Kelsey's Hope
There's an old saying meant to keep the fashion-challenged from mixing colors that clash: Blue and green should never be seen.
Imagine a blue shirt with green pants, and you get the drift.
Kelsey's Hope, a coho fly pattern that evolved on Nick Didlick's vice over the past several seasons, may break all the rules of fashion - but it sure catches fish.
The pattern mixes blue and green bucktail streaked with a few strands of Mylar, tied in a thin profile over a silver tinsel body that's wrapped with monofilament, as protection from sharp teeth.
Dolly Varden and bull trout love this simple pattern, but they are relatively easy fish to fool.
Over several years we've tested it on the more challenging coho, running into the Fraser River, and it has consistantly out produced our other patterns.
Now we use it almost exclusively when fresh coho are in.
Fished on a downward cast with a slow, strip retrieve, it will draw surprisingly aggressive takes from coho.
Maybe they don't like the color clash. Maybe it reminds them of anchovies or herring, or flying squid. Whatever it is, they will pursue the fly and take it solidly - often when other patterns are failing to draw a strike.
One day, fishing a rising tide on a tributary on the lower Fraser, we took half-a-dozen coho in almost as many casts, while three fly fishermen above us and three others below went without strikes.
In that instance, it was clear a fresh school of coho was moving up with the tide. But they were passing the flies both below and above us, and were striking only our offerings.
Comparisons in the field are always hard to make, because there are so many factors in play. It may be that the other fly fishermen weren't fishing at the right depth. Perhaps they were retrieving too fast, or too slow.

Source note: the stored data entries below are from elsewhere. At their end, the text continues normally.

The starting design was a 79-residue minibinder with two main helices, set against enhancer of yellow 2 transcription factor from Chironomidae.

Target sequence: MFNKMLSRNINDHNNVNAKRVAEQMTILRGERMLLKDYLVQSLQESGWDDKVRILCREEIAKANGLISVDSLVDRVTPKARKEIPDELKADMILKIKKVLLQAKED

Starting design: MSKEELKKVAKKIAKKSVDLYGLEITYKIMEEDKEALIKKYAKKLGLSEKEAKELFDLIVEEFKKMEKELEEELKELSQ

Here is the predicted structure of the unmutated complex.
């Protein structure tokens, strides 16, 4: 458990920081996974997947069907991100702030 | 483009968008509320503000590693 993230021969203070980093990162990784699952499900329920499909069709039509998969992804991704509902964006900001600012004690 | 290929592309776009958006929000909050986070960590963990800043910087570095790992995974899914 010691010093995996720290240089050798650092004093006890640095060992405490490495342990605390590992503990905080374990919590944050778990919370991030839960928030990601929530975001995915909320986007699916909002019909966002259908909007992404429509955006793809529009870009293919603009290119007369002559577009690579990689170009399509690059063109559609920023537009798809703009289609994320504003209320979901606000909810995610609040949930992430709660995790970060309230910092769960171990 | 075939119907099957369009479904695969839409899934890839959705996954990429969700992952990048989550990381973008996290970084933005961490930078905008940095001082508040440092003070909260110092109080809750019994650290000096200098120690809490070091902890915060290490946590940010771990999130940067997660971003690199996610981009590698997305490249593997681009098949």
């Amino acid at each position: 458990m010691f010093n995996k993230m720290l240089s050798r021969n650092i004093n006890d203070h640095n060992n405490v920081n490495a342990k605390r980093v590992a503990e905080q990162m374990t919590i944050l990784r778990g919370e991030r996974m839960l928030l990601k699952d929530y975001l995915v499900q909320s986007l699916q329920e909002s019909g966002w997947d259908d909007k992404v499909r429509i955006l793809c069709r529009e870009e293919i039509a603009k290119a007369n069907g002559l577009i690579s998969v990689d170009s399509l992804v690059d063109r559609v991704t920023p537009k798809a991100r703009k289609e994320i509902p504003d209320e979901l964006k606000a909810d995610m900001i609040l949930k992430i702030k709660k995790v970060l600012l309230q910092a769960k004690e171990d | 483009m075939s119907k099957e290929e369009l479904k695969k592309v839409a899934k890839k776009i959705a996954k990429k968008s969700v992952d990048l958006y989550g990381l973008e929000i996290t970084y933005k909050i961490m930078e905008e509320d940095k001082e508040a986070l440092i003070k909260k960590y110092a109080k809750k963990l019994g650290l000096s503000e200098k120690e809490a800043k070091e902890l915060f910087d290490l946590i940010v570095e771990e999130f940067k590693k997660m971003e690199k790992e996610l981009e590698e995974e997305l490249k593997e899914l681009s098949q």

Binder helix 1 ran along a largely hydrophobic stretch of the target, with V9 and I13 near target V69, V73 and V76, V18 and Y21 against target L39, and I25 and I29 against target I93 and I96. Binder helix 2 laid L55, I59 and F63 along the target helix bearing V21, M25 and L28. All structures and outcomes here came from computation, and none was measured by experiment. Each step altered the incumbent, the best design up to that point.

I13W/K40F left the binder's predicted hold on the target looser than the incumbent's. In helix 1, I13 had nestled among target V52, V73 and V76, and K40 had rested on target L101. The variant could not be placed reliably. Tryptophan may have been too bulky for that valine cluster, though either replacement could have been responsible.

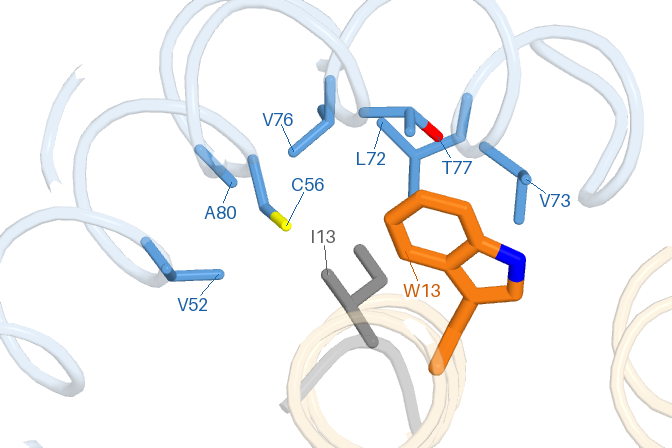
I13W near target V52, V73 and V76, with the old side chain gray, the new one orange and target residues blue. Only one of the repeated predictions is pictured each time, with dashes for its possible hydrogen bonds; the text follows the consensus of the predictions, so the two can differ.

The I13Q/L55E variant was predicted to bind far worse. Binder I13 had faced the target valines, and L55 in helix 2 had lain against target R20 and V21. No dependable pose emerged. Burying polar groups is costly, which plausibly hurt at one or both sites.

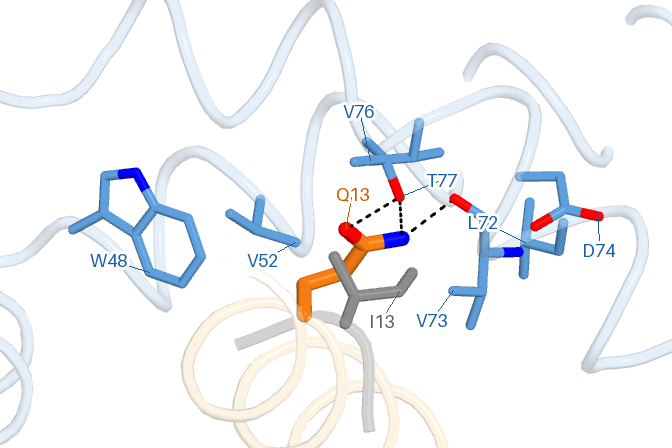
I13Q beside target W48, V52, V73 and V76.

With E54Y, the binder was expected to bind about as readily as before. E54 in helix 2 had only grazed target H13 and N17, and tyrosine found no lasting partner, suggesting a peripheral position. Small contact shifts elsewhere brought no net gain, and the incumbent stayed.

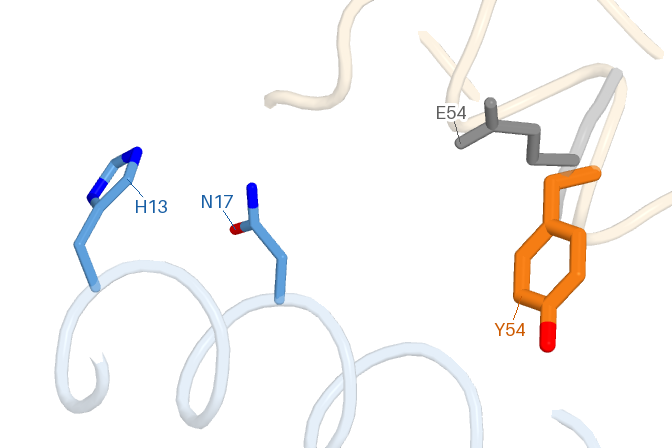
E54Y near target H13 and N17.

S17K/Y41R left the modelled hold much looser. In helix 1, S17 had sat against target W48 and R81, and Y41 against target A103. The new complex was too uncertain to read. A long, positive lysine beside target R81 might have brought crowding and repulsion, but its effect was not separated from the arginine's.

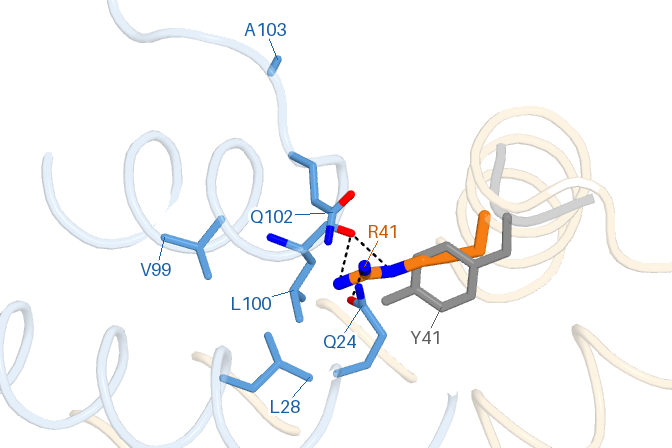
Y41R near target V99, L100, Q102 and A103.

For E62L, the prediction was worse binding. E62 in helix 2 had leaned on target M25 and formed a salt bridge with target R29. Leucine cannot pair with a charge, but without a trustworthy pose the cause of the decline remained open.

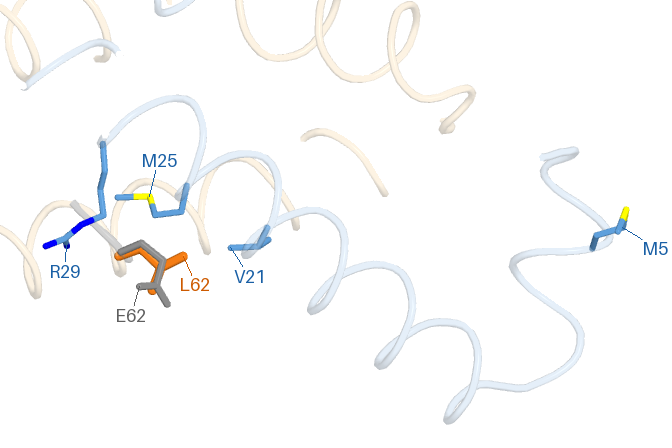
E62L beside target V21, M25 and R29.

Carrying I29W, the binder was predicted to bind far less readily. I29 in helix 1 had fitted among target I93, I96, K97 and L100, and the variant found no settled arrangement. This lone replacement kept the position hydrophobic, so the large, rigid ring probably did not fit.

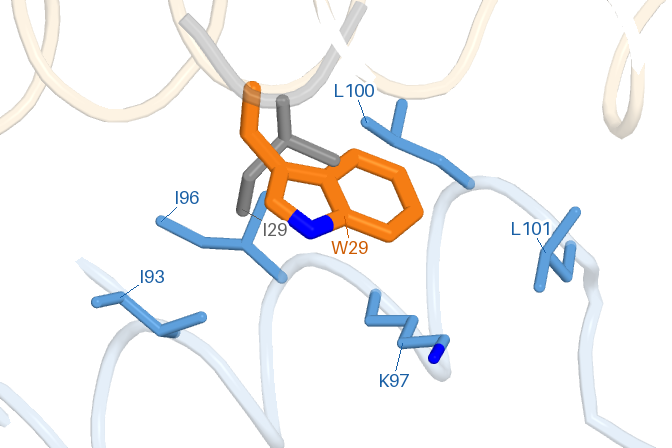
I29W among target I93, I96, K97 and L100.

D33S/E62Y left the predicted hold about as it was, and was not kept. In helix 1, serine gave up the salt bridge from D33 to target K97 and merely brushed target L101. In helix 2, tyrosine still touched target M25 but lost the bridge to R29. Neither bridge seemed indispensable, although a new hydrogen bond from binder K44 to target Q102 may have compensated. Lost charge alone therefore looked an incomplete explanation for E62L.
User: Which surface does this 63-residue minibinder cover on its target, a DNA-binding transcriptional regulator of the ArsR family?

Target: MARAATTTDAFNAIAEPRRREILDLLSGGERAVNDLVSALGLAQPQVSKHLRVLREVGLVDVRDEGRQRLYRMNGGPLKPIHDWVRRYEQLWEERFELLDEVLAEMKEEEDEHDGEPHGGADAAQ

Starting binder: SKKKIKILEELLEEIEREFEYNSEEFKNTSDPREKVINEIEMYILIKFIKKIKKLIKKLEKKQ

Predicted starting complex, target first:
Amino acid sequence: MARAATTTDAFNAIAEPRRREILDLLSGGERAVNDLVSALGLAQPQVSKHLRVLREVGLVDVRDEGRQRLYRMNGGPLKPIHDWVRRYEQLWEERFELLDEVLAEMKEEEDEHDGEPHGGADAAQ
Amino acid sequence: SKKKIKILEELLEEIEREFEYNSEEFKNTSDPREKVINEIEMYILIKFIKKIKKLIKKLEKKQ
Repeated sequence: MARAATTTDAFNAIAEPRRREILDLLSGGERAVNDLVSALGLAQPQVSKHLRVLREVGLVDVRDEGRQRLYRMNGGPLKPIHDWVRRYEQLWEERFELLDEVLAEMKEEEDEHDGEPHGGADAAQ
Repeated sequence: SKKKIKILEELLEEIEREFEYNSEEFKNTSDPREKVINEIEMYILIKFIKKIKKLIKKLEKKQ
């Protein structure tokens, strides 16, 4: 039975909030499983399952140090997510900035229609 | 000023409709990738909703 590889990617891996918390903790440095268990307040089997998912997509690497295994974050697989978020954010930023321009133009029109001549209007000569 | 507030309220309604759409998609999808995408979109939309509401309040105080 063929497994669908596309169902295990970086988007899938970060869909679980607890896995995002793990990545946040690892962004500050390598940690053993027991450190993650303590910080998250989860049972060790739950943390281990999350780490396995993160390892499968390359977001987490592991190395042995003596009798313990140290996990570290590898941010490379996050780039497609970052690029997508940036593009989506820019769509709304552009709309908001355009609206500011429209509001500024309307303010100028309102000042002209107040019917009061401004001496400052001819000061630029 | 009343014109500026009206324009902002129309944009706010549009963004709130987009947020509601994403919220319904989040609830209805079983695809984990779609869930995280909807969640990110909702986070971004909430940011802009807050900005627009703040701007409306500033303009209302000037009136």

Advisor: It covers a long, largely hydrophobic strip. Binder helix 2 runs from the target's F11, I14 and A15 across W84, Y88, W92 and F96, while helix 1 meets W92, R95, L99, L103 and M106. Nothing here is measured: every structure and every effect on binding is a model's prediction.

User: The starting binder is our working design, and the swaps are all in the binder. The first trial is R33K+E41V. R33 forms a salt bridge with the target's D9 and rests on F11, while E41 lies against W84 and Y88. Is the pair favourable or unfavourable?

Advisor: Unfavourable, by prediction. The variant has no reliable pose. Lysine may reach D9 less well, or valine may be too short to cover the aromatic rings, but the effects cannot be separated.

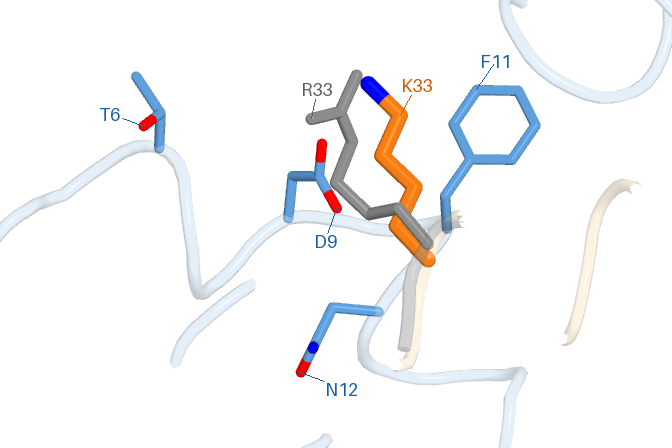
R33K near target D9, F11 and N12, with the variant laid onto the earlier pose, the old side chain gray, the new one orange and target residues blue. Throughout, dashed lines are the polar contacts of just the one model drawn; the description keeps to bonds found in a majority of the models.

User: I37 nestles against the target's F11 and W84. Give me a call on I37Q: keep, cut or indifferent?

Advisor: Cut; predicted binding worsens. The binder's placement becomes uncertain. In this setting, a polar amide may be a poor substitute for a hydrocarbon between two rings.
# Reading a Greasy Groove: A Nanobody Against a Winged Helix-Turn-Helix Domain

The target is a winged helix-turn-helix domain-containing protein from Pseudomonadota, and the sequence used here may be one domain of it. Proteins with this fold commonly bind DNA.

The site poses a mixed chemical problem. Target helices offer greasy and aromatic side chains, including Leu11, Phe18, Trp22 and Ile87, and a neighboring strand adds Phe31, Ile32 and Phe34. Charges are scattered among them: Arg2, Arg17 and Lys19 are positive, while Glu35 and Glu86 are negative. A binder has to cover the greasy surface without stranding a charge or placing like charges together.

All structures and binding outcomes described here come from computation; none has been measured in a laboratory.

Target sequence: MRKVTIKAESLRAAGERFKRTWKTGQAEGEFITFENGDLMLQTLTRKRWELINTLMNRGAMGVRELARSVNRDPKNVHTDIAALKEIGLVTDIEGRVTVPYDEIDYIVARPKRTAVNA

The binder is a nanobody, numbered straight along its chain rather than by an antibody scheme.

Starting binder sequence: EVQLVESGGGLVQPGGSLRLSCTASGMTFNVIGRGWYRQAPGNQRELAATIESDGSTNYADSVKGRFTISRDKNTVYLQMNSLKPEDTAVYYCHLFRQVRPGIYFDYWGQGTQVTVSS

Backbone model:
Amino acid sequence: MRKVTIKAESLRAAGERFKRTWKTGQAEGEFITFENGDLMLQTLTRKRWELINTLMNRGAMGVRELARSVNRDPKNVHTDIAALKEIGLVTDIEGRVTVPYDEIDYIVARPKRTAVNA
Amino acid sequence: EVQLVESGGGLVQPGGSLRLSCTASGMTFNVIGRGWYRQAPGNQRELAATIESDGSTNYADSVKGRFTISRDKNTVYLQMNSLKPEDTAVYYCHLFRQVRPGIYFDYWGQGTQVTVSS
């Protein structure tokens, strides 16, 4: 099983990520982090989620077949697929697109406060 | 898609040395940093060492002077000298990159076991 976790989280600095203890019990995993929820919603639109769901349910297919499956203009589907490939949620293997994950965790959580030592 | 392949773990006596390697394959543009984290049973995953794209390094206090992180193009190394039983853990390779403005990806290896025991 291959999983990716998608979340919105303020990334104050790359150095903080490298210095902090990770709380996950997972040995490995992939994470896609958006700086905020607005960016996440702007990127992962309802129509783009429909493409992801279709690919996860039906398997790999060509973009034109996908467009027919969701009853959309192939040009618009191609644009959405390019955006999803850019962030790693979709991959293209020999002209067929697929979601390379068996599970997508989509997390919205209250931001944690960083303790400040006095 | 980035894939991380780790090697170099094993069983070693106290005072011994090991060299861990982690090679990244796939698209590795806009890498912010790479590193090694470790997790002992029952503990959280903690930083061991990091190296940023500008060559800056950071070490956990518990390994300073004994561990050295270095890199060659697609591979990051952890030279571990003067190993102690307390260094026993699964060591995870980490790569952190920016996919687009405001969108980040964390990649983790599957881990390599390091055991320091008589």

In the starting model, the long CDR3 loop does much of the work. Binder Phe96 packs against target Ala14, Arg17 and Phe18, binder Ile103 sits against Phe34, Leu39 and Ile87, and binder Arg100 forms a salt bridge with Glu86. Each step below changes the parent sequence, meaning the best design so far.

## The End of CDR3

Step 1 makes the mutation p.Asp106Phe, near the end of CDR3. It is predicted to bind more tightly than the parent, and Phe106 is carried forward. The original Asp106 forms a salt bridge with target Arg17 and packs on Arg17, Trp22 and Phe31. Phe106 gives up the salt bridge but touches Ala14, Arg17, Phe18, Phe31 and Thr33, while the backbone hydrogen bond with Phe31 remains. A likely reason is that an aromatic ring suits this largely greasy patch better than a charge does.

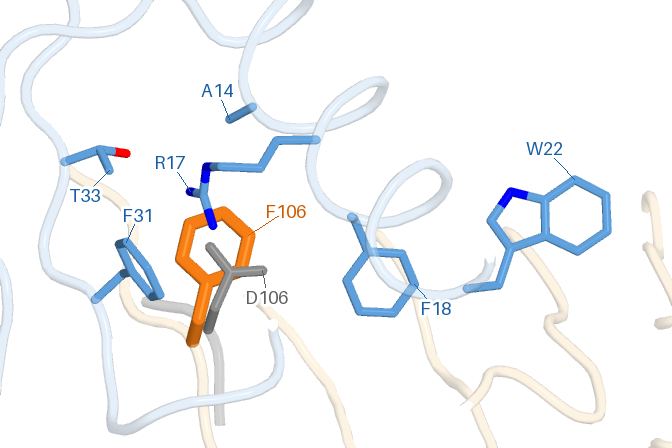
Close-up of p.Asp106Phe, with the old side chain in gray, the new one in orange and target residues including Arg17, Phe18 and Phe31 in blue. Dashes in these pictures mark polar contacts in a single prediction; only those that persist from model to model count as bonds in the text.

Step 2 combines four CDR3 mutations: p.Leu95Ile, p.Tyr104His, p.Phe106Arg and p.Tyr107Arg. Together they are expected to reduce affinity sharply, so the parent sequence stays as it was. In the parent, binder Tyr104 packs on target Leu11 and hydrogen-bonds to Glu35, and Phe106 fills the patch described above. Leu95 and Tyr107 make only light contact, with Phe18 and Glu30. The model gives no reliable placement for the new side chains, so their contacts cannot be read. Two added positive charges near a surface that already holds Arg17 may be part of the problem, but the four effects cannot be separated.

What we can say is that given a choice of flies presented by eight anglers, in a 100 yard stretch of water, the coho zeroed in on the blue and green patterns, disregarding everything else that was offered.
Sometimes when we get into a fresh run of fish holding in a run we'll try other flies - but we often find that Kelsey's Hope is the one that draws the most strikes - and often it is the only pattern that will work.
Fishing on the Pitt River last fall, we found a deep slot where a school of coho had come to rest. We knew they were there because they were rolling steadily, at the tailout, at the head of the run, and in the main pool.
We fished through it for 20 minutes without a take. Then we switched to Kelsey's Hope, and the first search through the pool brought a strike. For the next two hours, until darkness fell and we sensed the bears were about the prowl, we steadily took coho from the pool.
Often the success of a fly is directly related to the level of confidence you fish it with. After experiences like that - when other patterns draw a blank and then a pattern switch brings a series of strikes - it's easy to see why Kelsey's Hope has earned a top place in our fly box.